Records from a dataset
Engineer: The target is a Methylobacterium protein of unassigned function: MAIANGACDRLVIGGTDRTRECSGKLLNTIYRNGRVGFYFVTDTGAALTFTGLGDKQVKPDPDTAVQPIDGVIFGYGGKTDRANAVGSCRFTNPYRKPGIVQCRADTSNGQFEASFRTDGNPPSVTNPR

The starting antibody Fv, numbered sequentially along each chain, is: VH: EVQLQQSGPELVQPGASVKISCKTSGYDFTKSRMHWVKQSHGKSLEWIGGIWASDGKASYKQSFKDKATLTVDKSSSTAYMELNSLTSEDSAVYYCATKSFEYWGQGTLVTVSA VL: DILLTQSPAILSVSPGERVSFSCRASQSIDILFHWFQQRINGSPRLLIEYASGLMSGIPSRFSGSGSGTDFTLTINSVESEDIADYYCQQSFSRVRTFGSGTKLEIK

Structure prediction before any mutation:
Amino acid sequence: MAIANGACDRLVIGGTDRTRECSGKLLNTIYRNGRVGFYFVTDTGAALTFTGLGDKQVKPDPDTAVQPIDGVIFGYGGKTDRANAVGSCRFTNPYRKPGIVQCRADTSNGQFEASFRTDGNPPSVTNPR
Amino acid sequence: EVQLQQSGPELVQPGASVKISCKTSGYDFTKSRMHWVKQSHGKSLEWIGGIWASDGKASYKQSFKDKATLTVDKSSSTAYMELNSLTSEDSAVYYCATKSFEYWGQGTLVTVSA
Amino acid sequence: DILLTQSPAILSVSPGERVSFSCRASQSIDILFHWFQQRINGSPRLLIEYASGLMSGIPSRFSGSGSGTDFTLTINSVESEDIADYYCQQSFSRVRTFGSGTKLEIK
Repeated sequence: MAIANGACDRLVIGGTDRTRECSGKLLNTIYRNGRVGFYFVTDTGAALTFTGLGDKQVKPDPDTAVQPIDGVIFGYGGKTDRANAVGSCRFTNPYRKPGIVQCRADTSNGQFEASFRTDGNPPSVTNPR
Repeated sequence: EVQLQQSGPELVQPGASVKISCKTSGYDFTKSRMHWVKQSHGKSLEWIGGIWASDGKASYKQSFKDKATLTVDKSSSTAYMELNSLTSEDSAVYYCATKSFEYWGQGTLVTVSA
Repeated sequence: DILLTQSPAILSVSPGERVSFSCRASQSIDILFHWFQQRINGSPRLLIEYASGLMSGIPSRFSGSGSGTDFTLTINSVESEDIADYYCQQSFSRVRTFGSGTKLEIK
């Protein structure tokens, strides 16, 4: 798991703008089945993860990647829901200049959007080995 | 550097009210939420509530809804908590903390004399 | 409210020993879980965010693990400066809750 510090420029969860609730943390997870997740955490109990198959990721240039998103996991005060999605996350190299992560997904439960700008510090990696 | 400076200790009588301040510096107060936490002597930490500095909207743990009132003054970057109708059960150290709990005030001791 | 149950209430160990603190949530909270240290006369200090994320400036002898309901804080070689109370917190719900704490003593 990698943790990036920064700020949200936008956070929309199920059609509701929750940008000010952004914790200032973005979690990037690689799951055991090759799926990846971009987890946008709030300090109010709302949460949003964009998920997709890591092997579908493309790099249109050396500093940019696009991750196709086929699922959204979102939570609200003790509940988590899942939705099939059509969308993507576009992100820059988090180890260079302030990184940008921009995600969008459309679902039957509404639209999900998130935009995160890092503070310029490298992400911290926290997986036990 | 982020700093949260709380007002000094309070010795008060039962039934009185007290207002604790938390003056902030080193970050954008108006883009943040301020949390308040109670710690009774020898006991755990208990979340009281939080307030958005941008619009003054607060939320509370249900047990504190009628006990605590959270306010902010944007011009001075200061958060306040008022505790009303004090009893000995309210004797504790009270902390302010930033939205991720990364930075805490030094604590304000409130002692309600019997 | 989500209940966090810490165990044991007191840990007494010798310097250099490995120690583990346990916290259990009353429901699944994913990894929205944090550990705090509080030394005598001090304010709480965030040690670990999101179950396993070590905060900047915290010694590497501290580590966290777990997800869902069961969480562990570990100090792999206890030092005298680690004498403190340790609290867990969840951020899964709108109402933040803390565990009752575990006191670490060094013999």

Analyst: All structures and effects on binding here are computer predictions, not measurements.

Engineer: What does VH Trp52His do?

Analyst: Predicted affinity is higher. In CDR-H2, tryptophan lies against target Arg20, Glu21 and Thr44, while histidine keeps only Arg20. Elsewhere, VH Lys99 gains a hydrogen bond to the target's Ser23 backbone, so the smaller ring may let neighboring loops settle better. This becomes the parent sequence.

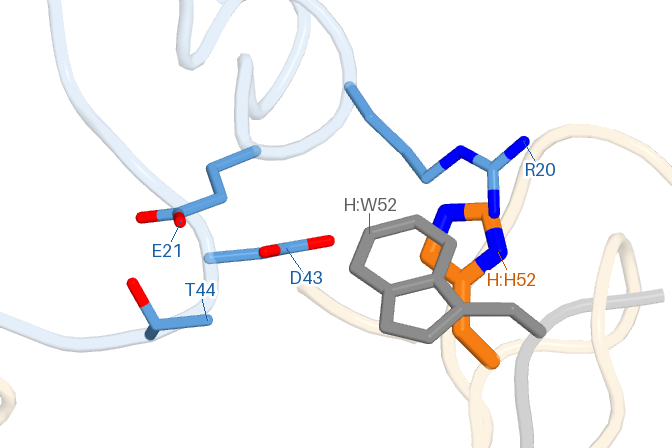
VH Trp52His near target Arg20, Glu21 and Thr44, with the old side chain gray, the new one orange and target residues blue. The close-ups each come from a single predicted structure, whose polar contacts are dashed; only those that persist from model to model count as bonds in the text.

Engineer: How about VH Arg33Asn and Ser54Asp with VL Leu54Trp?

◆ **What you need to do**:
Reproduce the lines from the one with "Engineer: What does VH Trp52His do?" through the end of the data, keeping both end lines, adding nothing, and dropping any pictures.

◆ **Task solution**:
Engineer: What does VH Trp52His do?

Analyst: Predicted affinity is higher. In CDR-H2, tryptophan lies against target Arg20, Glu21 and Thr44, while histidine keeps only Arg20. Elsewhere, VH Lys99 gains a hydrogen bond to the target's Ser23 backbone, so the smaller ring may let neighboring loops settle better. This becomes the parent sequence.

VH Trp52His near target Arg20, Glu21 and Thr44, with the old side chain gray, the new one orange and target residues blue. The close-ups each come from a single predicted structure, whose polar contacts are dashed; only those that persist from model to model count as bonds in the text.

Engineer: How about VH Arg33Asn and Ser54Asp with VL Leu54Trp?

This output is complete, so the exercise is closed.